Tea Leaf Green arrives in Portland on Friday for a show at the downtown Port City Music Hall, 504 Congress St.

The San Francisco-area quartet is known as a jam band, and that label is partly accurate. Tea Leaf Green definitely knows how to jam it out, and like any band that cultivates its following on the road, it is endowed with ardent fans who follow them around the country, tape every show and engage in voluminous online discourse about the band and its music.

But Garrod, who shares vocal duties with frontman Josh Clark and also plays a bit of banjo and harmonica, is a dedicated fan of the pop song. He likes to write hooky tunes, and cares deeply about the integrity of song structure.

“Writing songs is something I have been doing since I was really young,” he said. “Ever since I started playing the piano at the age of 10, I was kind of composing. It’s a bit of a cliche, but when I was 8 or 9, I started listening to the Beatles. In junior high school I found Bob Dylan and the Grateful Dead, and I guess I’ve always been enamored of the song.
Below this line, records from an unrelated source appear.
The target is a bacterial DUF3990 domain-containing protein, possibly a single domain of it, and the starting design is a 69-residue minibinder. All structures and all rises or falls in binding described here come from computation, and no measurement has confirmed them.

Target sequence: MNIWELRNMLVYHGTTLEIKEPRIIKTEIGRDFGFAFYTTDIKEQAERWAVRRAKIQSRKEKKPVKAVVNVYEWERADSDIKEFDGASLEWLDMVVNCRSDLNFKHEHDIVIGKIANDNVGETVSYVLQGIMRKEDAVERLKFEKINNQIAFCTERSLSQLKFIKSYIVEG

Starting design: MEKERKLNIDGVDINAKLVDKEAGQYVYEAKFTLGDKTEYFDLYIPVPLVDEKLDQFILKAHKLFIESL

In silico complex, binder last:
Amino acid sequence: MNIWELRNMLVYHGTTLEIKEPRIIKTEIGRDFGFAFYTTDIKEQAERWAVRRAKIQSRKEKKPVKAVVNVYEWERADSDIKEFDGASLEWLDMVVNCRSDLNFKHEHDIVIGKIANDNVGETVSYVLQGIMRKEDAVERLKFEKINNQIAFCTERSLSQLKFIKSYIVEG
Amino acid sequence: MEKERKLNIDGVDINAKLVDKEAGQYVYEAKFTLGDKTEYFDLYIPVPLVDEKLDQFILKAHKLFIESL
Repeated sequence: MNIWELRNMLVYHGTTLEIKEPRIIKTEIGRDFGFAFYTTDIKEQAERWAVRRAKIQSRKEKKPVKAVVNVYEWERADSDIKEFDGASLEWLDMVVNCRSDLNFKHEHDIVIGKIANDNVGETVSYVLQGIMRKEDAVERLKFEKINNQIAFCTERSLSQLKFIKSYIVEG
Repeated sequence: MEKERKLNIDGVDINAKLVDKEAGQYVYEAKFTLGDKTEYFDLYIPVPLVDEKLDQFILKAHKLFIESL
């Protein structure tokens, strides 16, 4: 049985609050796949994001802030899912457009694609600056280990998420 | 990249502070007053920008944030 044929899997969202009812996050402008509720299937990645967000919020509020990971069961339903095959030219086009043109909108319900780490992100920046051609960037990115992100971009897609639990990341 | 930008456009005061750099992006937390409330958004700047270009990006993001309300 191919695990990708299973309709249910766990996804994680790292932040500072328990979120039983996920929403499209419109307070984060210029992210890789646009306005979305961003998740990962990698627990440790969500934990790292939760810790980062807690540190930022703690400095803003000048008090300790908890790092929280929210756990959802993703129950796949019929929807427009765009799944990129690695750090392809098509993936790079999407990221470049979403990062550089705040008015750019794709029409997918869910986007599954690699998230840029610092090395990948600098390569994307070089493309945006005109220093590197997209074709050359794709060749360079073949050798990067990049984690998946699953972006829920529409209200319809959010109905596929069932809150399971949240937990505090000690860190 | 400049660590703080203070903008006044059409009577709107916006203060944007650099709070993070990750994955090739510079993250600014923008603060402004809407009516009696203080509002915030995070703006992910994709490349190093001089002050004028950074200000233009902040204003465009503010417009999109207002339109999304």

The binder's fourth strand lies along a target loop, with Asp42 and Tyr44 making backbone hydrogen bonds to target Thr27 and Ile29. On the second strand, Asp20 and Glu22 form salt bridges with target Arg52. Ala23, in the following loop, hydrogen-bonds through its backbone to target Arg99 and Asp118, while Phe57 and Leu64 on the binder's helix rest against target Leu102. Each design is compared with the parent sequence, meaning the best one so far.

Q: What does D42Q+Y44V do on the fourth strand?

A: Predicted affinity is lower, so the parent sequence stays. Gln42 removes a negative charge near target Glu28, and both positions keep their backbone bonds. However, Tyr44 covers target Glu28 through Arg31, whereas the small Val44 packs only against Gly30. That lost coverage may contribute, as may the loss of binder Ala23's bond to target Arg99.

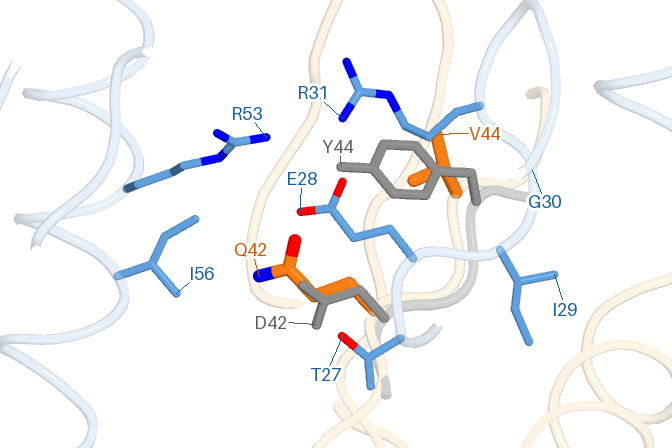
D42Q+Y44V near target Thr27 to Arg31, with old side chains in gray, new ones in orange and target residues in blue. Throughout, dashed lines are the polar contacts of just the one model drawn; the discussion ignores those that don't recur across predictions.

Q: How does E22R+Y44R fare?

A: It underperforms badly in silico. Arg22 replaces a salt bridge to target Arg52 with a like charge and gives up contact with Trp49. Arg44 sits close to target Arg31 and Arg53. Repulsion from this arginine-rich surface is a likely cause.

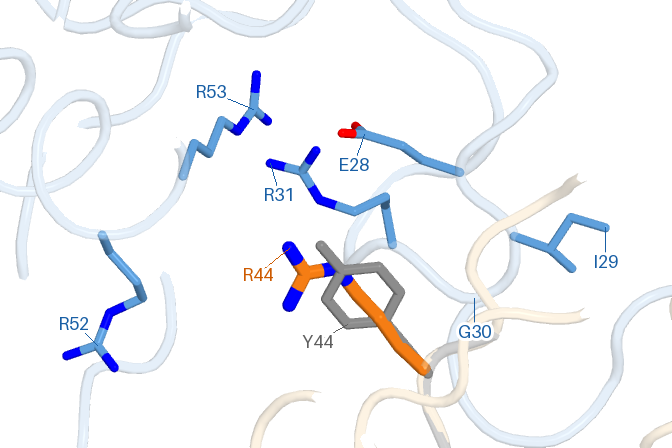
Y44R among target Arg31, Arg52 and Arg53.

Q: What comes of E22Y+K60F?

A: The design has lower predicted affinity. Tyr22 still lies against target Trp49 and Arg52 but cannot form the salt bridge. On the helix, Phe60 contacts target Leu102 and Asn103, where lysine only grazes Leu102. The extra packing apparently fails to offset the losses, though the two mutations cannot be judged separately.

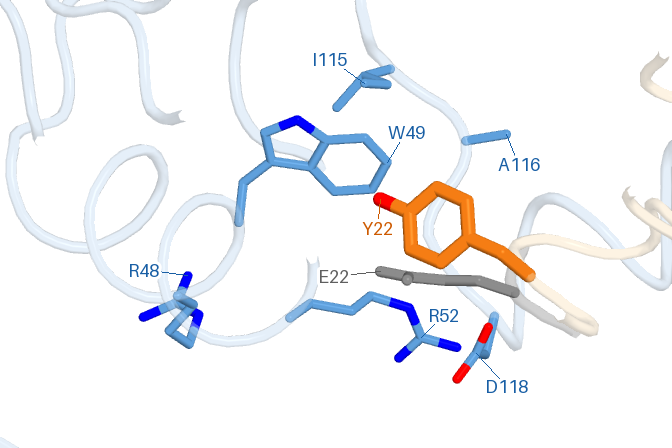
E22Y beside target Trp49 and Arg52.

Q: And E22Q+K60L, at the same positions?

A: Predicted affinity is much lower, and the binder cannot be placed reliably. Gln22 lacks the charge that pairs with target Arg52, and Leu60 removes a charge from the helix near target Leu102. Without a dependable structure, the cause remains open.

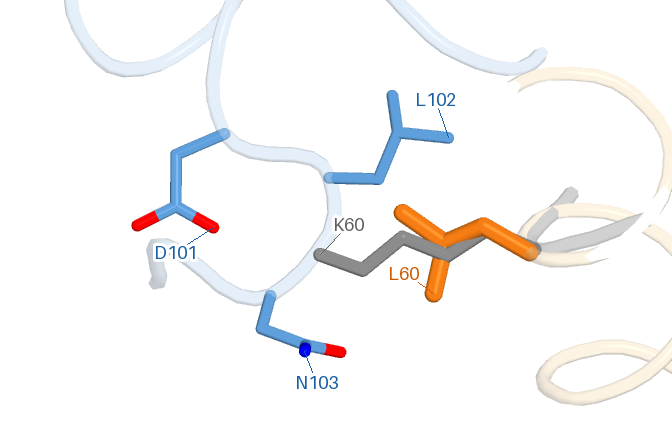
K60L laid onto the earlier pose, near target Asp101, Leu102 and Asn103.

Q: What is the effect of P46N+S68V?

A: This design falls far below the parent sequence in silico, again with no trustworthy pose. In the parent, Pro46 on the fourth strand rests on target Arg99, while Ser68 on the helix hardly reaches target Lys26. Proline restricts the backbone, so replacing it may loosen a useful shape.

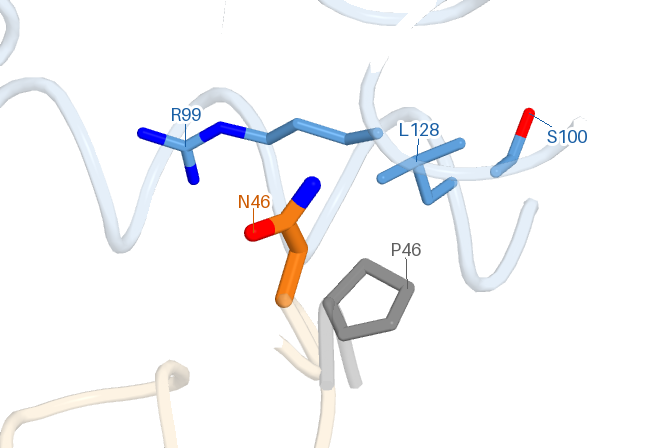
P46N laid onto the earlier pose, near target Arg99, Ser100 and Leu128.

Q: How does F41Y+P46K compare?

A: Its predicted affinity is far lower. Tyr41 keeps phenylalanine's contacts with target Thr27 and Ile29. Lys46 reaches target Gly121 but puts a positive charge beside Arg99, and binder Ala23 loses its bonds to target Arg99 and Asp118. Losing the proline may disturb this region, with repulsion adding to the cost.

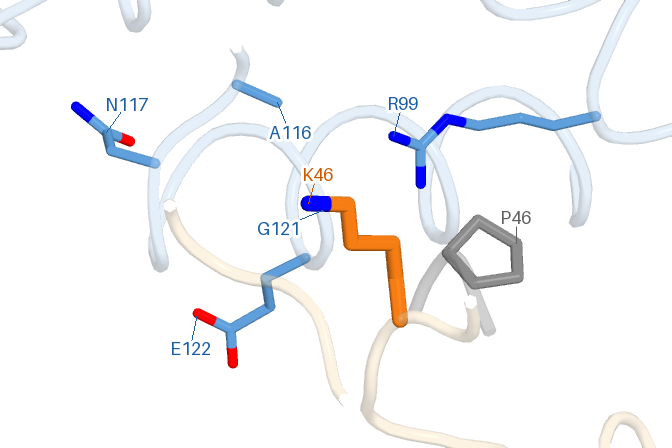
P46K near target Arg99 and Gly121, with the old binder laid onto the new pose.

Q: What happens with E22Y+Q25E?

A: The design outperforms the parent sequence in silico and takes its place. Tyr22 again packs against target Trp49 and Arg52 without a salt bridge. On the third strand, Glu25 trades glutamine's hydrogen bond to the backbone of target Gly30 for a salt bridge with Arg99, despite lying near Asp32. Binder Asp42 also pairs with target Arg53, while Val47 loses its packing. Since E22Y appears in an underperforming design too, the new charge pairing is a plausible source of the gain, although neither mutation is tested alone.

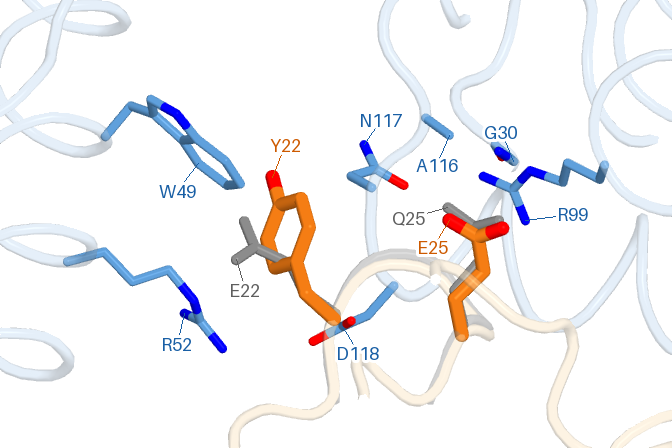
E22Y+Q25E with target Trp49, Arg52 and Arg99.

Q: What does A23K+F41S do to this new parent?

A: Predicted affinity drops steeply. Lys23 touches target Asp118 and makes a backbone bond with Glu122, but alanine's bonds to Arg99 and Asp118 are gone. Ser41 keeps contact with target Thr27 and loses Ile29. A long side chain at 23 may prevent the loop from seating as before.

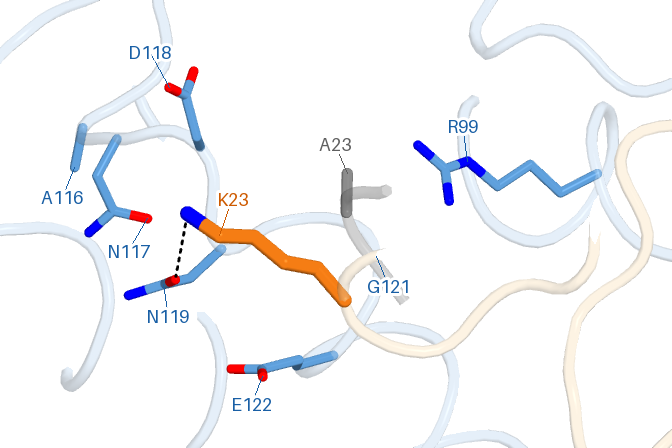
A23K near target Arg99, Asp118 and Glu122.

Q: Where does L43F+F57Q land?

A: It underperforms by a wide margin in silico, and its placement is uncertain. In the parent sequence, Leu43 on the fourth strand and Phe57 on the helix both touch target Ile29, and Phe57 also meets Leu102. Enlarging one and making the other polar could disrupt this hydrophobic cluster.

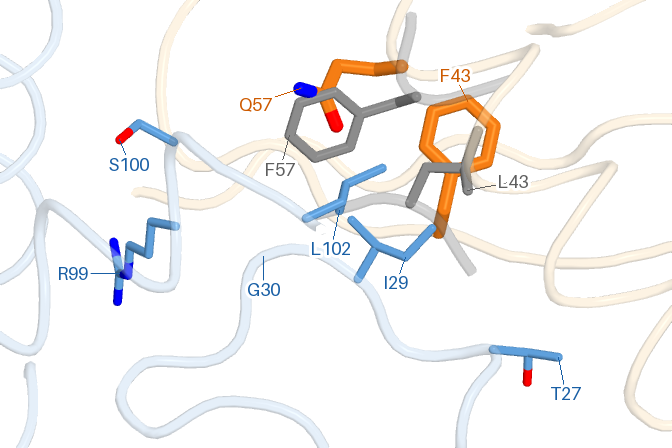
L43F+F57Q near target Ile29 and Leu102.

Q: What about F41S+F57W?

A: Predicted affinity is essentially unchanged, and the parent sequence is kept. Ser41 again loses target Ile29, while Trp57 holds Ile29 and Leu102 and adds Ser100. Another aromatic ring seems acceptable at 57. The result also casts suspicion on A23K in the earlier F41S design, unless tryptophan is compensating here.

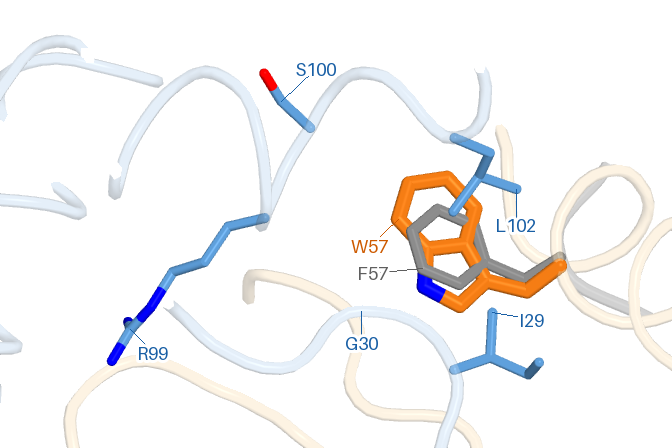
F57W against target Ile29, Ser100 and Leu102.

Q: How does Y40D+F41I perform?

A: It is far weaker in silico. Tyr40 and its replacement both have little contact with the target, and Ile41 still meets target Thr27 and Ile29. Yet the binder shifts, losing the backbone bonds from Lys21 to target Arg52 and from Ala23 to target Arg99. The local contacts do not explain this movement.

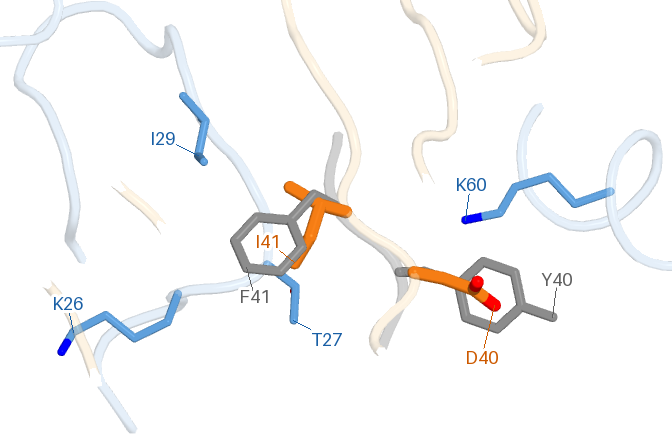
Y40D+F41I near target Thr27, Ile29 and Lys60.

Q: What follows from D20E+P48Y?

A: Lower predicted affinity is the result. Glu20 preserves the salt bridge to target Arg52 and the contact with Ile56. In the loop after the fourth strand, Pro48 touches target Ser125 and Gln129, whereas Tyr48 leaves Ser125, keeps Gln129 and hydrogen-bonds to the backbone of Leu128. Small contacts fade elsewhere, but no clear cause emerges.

“It’s my spiritual quest, really. It’s very metaphysical, the whole concept of the song. The best songs are the simplest things in the world, but they are so hard to keep from complicating. Just like life.”

Garrod talked about the band during a tour stop in Florida, as it began crawling its way up the East Coast into New England. This week’s itinerary is fairly typical for Tea Leaf Green: The band started with gigs in North Carolina and Virginia, and tonight will play in Burlington, Vt.

After the Portland show on Friday, the band will travel to western Massachusetts and Connecticut before heading back south to Virginia and, by mid-April, back to its home base in California.

Despite its dedication to the road, Friday’s show marks only the third time Tea Leaf Green has played in Maine. Their goal this spring is to cultivate new fans and continue to build a following in preparation for a new CD, which Garrod said should be released by summer. The band recorded the disc last fall, and is in the process of mastering it.

In an unusual move, the band actually took time off last year to regather its strength and record. In 2009, it played just 70 live shows — by far its lowest total since 2001. Typically, Tea Leaf Green plays a Dylanesque 130 shows a year. Its high mark was 151 in 2006.

Fans who show up Friday will hear a lot of the songs that will be on the still-untitled new record, as well as a range of songs from throughout the band’s history.

The live shows have a reputation for cutting wide swaths. There are a lot of loose jams, and the band plays with a funky edge. Tea Leaf Green is also known for trotting out choice covers, particularly during the encores. These last few weeks, it has favored songs by artists as diverse as Paul Simon, Jimi Hendrix and INXS.

Those artists represent the kind of music that has influenced Tea Leaf Green as well as the range of sound the band is capable of producing. being diverse, the band keeps things fresh and lively.

“I think if you look at other rock ‘n’ roll bands, you see a lot of flash. A lot of media. This is their byline and sound byte. We’ve never had that sense of focus,” Garrod said, attributing the band’s ability to stay together more than 15 years to the variety in its music and the interplay among the members.

“It’s always been kind of a free-for-all between the four of us. We all give each other as much room as needed to express ourselves each night.

“What breaks up a lot of bands, I think, individual members feel they are not contributing. That’s not an issue for us. Each night, we all feel like we have contributed something.”